Before you start cutting and sewing, you'll want to measure—from the shoulders to the feet—the body of the person who'll be enjoying the finished sack. Remember to add a foot or so to the resulting measurement ... to allow extra room for sitting and stretching. (As a general rule, snug sacks are made from pieces of quilted material about 60" in width. The lengths of store-bought warmers are usually about 64" for a small sack, 78" for a medium snuggler, and 85" for a large one. However, since you're making your own, you have a choice of tailoring the material to produce a custom-sized bag or simply stitching up whatever quilt you have on hand "as is" ... to avoid cutting—and then having to hem—the material.)
Now lay the quilt or comforter flat on the floor... with the surface that will form the outside of the snug sack facing up. Fold the long edges in toward the middle until they meet.
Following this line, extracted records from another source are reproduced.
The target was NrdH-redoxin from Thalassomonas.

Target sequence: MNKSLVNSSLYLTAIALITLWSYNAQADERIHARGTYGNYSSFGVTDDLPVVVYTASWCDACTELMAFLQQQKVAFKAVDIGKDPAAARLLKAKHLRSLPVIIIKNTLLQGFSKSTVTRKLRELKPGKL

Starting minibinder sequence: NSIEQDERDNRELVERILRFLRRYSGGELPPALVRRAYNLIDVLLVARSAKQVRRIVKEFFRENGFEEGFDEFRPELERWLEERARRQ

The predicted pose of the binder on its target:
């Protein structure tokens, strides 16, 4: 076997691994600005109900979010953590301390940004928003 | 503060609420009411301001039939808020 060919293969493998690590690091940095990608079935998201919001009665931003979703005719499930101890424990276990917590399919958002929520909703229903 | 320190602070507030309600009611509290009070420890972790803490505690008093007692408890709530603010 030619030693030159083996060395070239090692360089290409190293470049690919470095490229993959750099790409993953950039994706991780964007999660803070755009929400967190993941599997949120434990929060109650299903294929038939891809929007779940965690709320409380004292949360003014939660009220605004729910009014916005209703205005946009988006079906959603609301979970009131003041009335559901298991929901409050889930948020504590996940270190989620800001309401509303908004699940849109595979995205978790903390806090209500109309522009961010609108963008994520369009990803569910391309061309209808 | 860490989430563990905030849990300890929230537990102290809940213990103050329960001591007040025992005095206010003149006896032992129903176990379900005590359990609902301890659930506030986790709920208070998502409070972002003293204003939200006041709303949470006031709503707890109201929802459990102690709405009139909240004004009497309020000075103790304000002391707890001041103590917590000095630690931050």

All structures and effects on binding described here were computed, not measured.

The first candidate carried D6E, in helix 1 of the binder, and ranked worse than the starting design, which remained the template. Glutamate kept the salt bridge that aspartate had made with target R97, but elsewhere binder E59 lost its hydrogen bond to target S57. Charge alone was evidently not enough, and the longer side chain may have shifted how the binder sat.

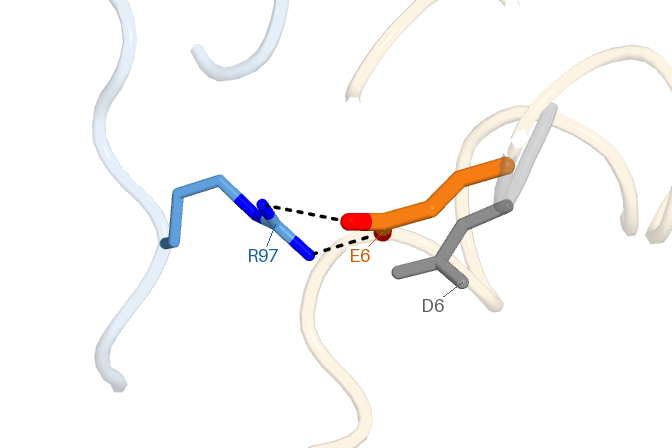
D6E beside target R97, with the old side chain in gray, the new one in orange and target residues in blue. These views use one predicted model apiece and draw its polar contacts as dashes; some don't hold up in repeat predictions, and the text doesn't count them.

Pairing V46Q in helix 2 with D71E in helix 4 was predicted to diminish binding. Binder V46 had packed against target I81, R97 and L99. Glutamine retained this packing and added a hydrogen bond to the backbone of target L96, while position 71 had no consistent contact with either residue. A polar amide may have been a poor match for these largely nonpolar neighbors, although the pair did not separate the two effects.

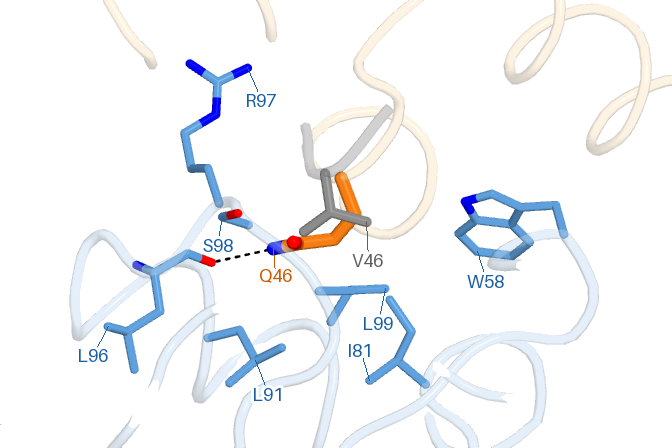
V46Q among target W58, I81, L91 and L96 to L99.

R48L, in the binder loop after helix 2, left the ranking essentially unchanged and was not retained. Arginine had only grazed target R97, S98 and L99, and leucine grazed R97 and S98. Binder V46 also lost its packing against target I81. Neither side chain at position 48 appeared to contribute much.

Next, using a sturdy thread, sew the center seam up—from the bottom—for a length of about 14 to 16 inches ... and then stitch the bottom seam closed.
With that done, turn the bag right side out... then start at the top of the stitched portion of the center seam and install a 26" to 34" heavy-duty zipper (the length of this closure will depend upon the size of your sack). Then place six snaps or buttonholes—three on each side and spaced approximately six inches apart—along the inside of the top front edges. Finally, affix a corresponding snap or button just inside the front edges of the bag ... one to each side of the top of the zipper. (The various small fasteners will allow you to fold the bag's corners down and secure them in place to form adjustable sleeves.)
As you can see, it doesn't take much time or trouble to fabricate your own personal, energy-saving, warm enclosure. And—once you've finished the simple project—you can bundle up, sip a cup of hot chocolate, and find out just how much heat you can generate all by yourself. After all, the cozy bags aren't called snug sacks for nothin'!